The changes we observed in 10-year-olds’ movement timing across the session provide a hint about how changes in movement timing across development might occur. As others have proposed, short-term changes in perception-action tuning accumulate to produce longer-term changes in perception-action coupling (Berthier et al., 2005; Thelen & Smith, 1994). When children are transitional with respect to a perceptual-motor skill such as the 10-year-olds here, they exhibit short-term gains in perception-action tuning each time they practice a skill. Although these short-term gains dissipate to some extent between bouts of practice, small changes in perception-action coupling persist. The next time children encounter a similar task, these small changes in perception-action coupling affect how they experience that task. For example, if we brought back the 10-year-olds to do the same task three weeks later, they may be better able to control the bicycle and anticipate upcoming events. As a result, they would be able to further refine their movement timing. Over time, these kinds of small changes stemming from experiences with road crossing lead to long-lasting changes in road-crossing skill.
On a final note, the results of this investigation raise interesting questions about the relationship between risk taking and skill development. Becoming better at performing a skill involves aspiring to do things that are beyond one’s current level of ability (Bjorklund & Green 1992; Plumert, 1995). Attempting to do something beyond one’s current level of ability often involves some measure of risk taking. A baseball player learning how to slide into bases or a figure skater learning how do a triple axel, for example, will engage in some risk taking as they acquire the new skill. The dilemma is to take risks that lead to increases in skill, but not ones that lead to disastrous consequences.
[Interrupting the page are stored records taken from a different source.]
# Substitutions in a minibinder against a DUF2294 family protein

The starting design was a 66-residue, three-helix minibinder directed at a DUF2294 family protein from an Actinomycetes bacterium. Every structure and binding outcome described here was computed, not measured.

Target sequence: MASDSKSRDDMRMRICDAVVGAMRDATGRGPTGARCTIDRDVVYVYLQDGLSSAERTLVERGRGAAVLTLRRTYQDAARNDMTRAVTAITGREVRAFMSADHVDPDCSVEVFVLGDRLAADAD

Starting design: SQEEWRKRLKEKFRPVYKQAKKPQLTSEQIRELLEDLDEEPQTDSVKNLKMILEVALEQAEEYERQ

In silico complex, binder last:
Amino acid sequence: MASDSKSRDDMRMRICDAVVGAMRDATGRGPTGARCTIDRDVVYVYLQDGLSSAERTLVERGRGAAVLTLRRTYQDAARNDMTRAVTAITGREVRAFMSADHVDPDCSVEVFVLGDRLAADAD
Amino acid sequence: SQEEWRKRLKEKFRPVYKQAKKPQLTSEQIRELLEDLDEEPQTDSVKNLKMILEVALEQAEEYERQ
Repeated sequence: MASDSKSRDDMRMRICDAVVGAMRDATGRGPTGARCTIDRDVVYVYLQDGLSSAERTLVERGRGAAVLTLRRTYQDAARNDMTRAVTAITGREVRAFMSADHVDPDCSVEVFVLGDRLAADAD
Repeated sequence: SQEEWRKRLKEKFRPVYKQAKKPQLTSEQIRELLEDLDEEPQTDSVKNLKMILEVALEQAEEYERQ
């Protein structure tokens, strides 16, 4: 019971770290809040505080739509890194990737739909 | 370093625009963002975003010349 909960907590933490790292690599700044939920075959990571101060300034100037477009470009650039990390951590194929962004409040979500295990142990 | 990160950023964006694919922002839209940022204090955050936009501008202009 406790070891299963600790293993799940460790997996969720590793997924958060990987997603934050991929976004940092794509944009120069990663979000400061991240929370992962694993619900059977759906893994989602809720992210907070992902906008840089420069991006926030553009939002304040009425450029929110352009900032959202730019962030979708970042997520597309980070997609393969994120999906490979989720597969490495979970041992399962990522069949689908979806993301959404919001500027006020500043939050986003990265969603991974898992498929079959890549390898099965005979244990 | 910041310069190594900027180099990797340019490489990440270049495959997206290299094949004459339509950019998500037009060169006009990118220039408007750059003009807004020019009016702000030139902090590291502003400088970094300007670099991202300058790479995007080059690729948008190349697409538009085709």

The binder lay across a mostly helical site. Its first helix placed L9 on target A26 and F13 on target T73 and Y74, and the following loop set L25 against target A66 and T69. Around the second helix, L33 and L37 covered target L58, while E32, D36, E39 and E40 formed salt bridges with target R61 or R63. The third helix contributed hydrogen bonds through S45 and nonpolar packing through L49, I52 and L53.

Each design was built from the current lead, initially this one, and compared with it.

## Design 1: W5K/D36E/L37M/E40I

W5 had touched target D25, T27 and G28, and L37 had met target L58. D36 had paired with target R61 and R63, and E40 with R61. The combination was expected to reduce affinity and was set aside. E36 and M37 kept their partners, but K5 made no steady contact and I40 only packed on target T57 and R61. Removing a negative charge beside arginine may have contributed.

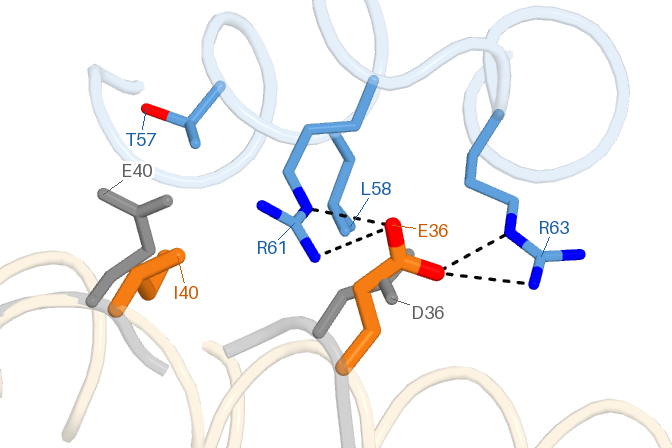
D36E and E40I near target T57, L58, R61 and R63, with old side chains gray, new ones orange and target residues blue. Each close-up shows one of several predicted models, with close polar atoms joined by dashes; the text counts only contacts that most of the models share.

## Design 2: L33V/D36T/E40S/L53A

Further research is needed to better understand how children negotiate the balance between risk taking and skill development.
Acknowledgments
This research was supported by grants awarded to Jodie Plumert, Joseph Kearney, and James Cremer from the National Center for Injury Prevention and Control (R49-CCR721682), the National Science Foundation (EIA-0130864 and IIS 00-02535), and the National Institute of Child Health and Human Development (R01-HD052875). We thank the undergraduate research assistants for their help with data collection and coding.
Footnotes
This procedure was used to determine the smallest gap participants found acceptable for crossing. If participants were presented with randomly ordered gaps after the set of uncrossable gaps, theoretically they would choose any gap between the minimally acceptable gap and the largest gap available. We attempted to avoid this situation by providing participants with progressively larger temporal gaps separated by smaller, uncrossable gaps.
Note that the number of participants included in analyses involving the proportion of gaps taken varies depending on how many participants saw at least one gap of a given size during a particular set of intersections.